那青年男人只是捂着鼻子皱着眉说“没救了”,就让人把孩子送到了基地等死的停尸房。
印忆柳听得牙齿咬得死死的,末世女人孩子又成了最为莫等最没有权利决定命运了,如果是进化人还好,普通人更没有活路。

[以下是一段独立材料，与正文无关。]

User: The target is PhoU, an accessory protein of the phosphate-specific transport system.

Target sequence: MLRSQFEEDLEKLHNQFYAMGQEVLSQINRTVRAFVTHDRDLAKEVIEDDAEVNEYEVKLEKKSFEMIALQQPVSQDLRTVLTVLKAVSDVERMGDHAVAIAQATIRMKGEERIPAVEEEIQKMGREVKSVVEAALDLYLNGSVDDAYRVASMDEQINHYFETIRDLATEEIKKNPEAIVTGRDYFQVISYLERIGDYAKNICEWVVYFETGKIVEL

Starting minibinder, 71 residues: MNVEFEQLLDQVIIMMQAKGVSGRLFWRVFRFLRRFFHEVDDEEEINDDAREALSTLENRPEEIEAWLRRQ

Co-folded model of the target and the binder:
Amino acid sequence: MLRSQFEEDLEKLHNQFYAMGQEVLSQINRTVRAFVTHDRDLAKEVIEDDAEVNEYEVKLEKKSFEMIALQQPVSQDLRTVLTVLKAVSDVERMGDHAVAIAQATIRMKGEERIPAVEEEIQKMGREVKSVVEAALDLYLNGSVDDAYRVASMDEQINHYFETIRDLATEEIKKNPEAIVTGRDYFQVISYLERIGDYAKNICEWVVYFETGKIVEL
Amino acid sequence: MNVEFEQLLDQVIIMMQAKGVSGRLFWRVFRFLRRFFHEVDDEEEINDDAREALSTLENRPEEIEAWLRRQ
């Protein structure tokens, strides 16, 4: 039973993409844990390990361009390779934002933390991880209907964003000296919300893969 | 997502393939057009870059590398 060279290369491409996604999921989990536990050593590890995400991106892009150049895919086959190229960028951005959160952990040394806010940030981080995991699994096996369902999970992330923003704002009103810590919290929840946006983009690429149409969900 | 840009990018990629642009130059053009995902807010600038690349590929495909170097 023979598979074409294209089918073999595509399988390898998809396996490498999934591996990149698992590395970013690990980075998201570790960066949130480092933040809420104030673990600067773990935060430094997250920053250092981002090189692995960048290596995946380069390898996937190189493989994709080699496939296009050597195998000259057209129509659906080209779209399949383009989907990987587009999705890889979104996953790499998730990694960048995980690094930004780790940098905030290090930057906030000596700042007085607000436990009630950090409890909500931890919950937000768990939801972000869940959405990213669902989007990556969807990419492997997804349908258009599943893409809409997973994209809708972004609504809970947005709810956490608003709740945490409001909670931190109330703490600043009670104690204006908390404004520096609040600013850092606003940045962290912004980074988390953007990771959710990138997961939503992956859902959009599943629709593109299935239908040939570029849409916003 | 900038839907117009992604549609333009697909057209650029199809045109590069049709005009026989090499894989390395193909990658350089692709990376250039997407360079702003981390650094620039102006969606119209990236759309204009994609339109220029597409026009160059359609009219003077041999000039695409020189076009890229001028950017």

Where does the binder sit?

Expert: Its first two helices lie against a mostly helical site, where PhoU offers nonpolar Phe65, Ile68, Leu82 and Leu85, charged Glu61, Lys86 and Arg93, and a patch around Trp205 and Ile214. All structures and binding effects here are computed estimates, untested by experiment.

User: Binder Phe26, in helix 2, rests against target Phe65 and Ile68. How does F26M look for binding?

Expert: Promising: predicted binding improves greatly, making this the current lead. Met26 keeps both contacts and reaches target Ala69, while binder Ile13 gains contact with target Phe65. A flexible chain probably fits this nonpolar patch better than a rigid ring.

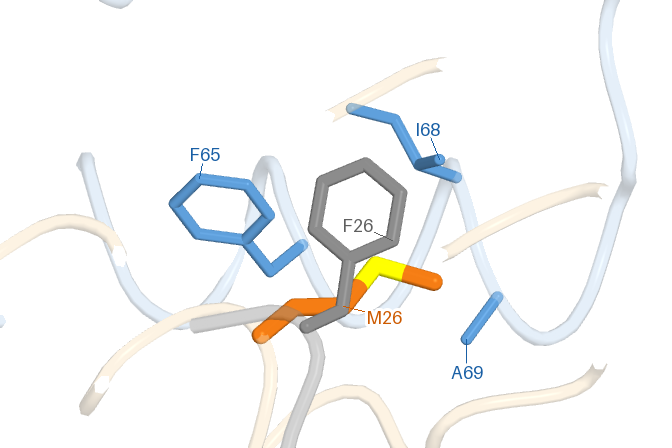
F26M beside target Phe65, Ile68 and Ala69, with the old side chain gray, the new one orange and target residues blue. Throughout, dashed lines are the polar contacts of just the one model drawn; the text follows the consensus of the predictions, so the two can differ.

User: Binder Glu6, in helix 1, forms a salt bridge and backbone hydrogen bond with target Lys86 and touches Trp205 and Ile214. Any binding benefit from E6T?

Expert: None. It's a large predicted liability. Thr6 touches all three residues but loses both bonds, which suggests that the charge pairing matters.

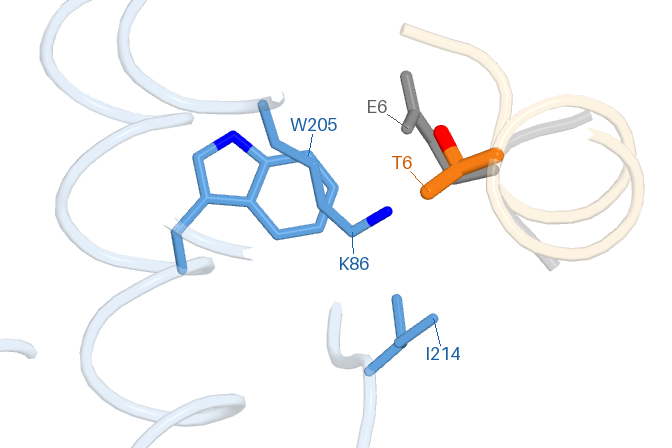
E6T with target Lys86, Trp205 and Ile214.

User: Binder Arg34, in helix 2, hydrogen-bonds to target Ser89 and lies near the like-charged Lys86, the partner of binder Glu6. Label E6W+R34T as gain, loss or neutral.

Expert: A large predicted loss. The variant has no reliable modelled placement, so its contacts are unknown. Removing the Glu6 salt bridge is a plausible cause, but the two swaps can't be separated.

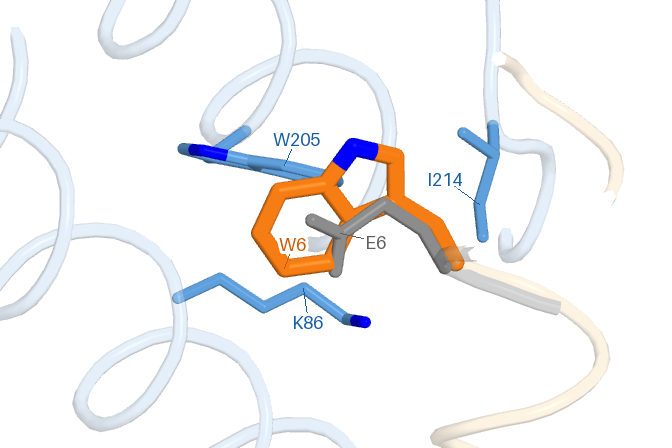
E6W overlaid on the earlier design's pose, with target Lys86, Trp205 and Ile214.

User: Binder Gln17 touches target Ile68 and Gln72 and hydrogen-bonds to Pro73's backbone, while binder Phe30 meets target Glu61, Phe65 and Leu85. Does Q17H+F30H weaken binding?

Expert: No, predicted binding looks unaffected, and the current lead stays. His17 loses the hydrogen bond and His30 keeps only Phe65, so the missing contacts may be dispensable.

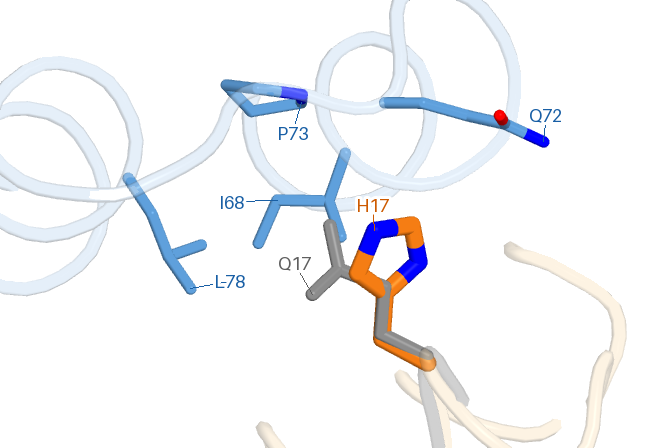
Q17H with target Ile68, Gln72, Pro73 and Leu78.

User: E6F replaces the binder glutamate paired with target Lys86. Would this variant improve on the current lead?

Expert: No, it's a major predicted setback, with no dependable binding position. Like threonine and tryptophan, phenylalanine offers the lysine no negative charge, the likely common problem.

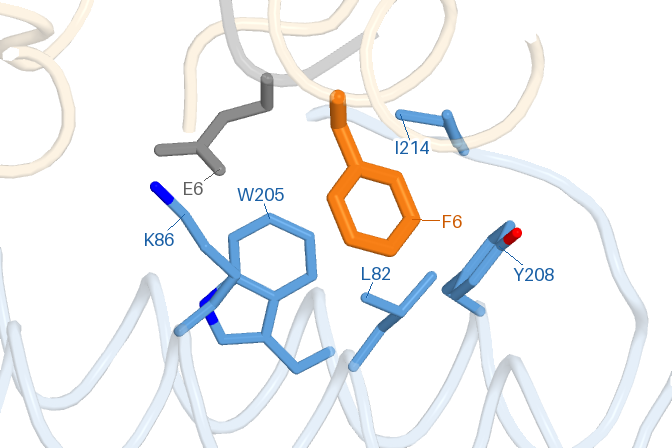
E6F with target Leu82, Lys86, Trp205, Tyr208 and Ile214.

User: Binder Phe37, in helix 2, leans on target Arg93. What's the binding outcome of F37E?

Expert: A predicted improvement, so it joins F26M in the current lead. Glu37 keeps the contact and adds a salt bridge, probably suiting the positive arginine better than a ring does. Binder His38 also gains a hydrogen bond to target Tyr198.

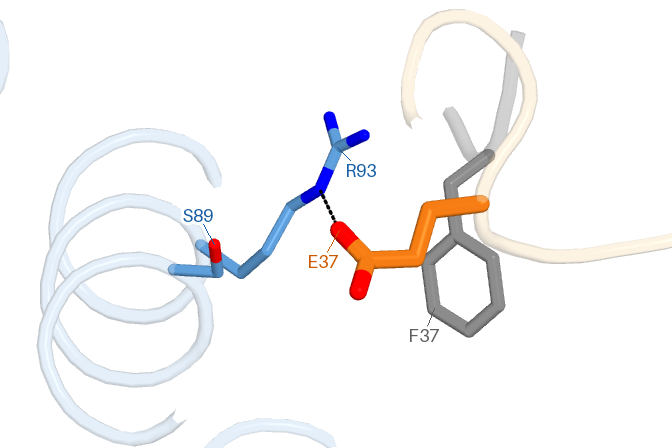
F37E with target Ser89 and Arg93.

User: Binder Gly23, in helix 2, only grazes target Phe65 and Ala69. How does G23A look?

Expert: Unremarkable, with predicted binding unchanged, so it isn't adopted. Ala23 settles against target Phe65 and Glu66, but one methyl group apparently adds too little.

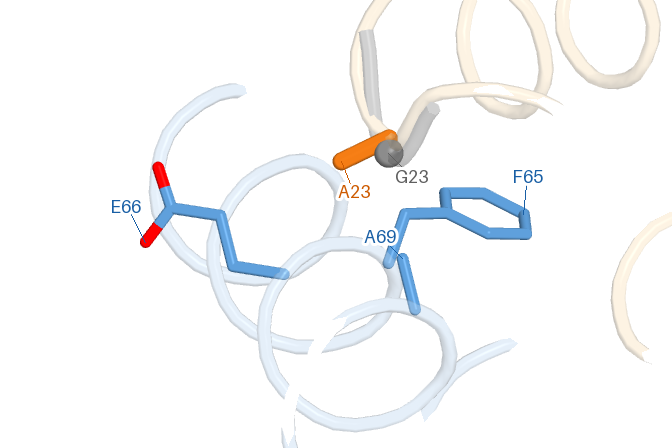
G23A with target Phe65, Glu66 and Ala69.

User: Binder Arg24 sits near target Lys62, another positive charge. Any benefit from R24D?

这一路走来,她看到了动植物的进化,也看到了人类的身体上的退化和人性上的退化,一直坚持着末世和自己无关的理念也隐隐有了动摇。
她真的不能在这末世做些什么么?
破除阴霾真的就只是书中主角的任务么?
她抿着唇,把一些药物和吃食放在了帐篷的门边,转身往外头走。
半空中明月已经高高悬挂,大片的银辉洒在地上,曾经象征着财富和奢华的酒店如今成了避难所,无数挣扎求生的人类蜗居在此,奢求着不知有没有阳光的明天。

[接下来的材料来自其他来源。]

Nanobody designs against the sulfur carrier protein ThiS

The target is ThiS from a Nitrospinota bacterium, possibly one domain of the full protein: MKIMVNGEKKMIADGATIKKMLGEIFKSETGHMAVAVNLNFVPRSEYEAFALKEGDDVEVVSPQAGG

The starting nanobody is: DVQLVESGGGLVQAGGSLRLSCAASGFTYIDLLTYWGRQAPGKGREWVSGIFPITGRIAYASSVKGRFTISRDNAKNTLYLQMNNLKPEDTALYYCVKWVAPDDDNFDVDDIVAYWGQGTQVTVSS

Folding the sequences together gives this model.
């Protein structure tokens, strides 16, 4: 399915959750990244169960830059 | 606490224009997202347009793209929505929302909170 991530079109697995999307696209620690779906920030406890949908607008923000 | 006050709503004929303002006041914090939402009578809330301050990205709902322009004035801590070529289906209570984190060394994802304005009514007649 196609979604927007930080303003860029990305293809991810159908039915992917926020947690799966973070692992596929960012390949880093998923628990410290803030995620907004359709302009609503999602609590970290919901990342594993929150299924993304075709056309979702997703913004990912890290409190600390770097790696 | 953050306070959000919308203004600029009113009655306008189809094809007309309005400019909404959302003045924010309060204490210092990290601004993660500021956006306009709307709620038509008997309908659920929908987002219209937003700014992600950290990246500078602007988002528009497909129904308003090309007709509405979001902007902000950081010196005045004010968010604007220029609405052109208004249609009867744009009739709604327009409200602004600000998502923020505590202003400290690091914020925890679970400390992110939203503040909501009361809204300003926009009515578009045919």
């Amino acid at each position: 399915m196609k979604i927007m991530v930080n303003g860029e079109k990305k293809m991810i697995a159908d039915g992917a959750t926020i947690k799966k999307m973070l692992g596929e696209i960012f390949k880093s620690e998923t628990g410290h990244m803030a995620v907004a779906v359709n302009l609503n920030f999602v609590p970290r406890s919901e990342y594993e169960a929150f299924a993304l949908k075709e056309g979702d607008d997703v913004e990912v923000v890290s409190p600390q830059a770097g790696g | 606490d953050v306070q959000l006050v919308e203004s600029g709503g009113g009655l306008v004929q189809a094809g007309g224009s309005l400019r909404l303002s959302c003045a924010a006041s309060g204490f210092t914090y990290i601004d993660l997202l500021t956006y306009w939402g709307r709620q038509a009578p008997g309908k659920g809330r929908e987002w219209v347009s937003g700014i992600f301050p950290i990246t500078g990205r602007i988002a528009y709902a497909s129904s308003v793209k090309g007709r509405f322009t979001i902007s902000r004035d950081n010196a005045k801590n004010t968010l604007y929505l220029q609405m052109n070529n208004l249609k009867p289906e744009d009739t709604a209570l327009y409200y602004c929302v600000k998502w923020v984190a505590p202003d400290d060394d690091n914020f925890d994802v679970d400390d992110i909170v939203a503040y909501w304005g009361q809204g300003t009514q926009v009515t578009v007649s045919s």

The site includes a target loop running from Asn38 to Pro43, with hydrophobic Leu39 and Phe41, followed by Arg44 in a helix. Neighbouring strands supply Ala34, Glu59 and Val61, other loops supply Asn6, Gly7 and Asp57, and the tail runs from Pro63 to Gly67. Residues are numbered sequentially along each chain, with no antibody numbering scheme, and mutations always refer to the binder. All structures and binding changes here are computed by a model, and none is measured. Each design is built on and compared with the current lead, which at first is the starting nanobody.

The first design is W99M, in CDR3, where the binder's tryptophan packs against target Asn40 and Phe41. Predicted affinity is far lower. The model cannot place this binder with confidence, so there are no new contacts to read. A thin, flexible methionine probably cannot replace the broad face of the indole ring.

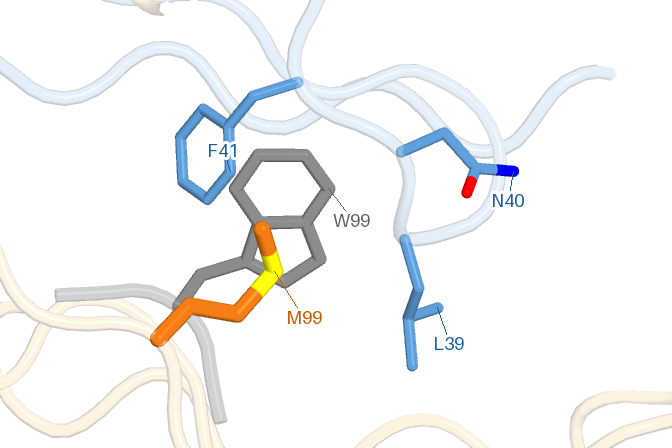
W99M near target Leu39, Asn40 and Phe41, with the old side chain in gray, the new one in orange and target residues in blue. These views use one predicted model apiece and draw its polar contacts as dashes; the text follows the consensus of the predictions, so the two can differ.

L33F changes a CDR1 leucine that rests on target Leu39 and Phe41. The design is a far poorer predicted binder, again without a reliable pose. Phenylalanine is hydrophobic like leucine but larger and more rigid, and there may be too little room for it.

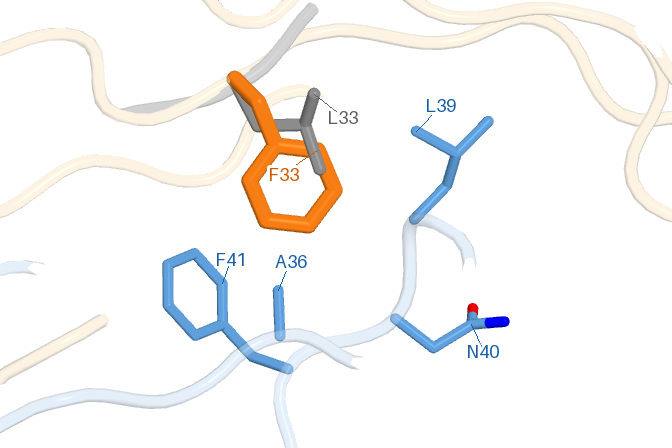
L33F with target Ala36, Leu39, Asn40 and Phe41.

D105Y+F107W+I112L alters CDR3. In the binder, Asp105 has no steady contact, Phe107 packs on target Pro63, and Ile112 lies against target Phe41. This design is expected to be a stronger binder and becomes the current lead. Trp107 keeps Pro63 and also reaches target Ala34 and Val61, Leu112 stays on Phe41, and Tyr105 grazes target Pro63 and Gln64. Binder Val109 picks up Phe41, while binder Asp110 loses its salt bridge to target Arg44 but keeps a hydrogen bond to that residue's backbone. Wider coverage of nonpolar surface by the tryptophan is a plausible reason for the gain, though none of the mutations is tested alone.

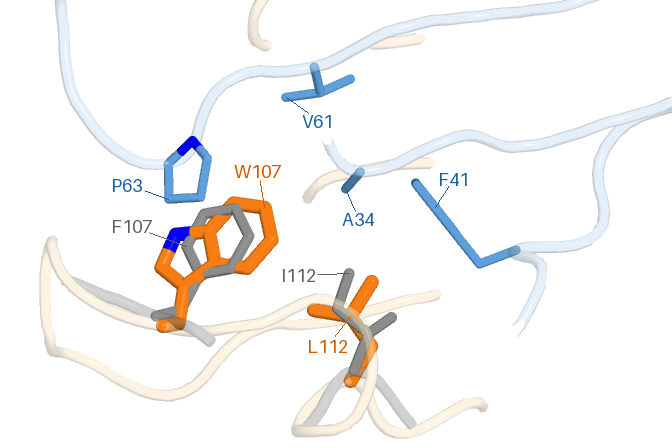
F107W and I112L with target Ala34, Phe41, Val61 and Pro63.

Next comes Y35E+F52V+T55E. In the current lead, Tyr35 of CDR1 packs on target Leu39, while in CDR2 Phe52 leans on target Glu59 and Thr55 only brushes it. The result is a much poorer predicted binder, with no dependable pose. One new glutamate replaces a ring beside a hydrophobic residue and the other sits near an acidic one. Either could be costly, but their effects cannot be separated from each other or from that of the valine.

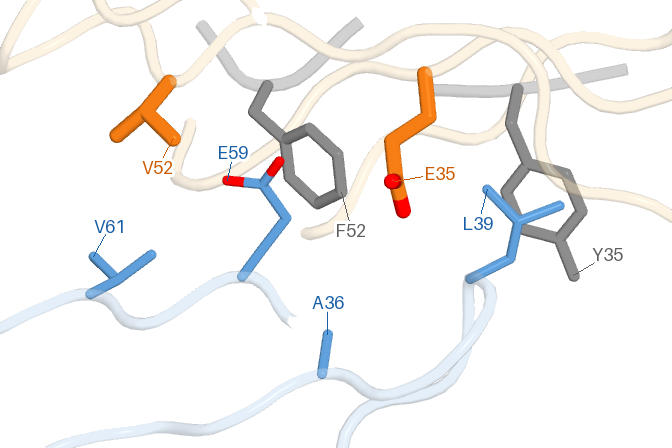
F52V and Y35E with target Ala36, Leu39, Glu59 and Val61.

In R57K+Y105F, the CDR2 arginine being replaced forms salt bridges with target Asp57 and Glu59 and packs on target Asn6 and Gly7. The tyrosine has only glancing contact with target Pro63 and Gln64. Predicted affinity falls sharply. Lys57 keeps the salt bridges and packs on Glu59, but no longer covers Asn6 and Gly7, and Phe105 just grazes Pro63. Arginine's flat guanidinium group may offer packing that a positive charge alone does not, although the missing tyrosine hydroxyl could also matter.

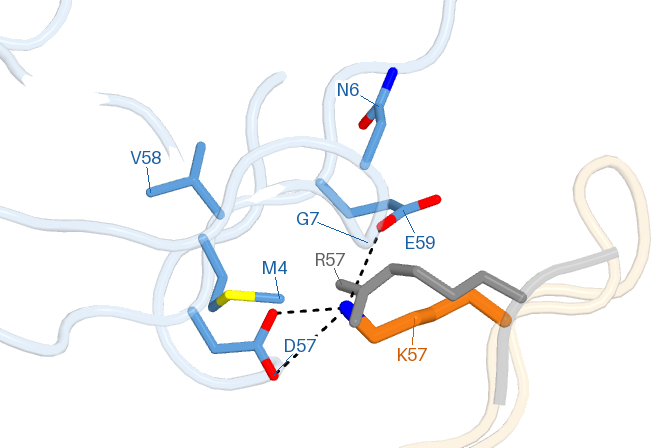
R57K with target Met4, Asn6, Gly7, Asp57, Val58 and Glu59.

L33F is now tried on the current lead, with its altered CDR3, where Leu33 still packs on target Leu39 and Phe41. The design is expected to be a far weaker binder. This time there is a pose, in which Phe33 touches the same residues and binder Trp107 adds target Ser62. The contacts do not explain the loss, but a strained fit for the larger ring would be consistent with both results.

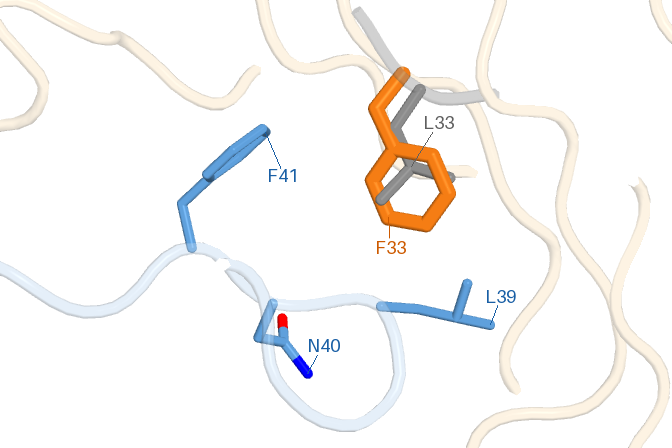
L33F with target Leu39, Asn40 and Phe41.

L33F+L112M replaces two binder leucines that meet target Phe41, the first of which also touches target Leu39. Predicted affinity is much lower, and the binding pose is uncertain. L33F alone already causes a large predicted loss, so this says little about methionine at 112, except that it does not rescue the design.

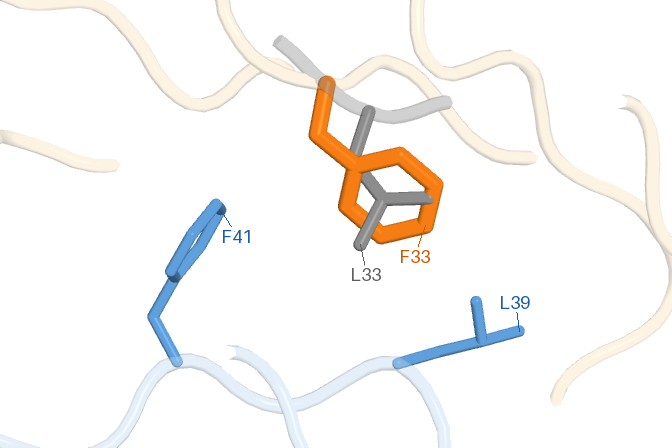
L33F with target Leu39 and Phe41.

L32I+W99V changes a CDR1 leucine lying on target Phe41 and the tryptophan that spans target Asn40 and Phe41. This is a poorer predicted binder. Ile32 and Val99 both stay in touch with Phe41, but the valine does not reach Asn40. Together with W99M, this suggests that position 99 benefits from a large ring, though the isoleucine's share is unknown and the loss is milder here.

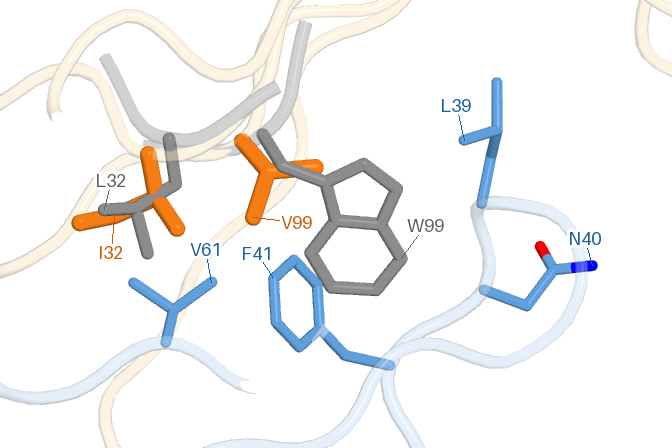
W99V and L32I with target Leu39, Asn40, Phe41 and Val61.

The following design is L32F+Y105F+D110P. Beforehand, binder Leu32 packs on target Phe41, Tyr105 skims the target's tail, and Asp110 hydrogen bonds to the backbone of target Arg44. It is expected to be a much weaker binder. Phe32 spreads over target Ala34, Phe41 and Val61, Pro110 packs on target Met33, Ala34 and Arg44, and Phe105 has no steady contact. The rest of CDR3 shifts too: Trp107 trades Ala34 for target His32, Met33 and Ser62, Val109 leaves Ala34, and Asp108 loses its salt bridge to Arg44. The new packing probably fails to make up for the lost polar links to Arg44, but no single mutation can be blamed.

印忆柳寻着空气中若有若无的血腥味,往黑狼追逐的方向跑去,她速度很快,小脸上根本就没有小姑娘的天真,反而眼眸发亮一脸严肃。
此时青年男人浑身上下被黑狼撕的没有一块好肉,他手臂断了一只,腹部被开了一个巨大的口子,腿杆颤抖着不断颤抖。
他身后是一片人工湖,如今湖里的金鱼已经变异成鱼怪,闻到血腥味不断在岸边的浅水区扑腾着。
小狼听到身后逐渐放缓的步子,没有回头继续咧着血森森的嘴巴,不断逼近浑身是血的男人。
早上还意气风发把主意打到了黑狼身上的男人此时内心又惊恐又懊恼,他以为小狼是因为白天的事情被指派来报仇,他看了看前头不断逼近的狼崽子,身后湖里虎视眈眈的鱼怪,一咬牙跃进湖水。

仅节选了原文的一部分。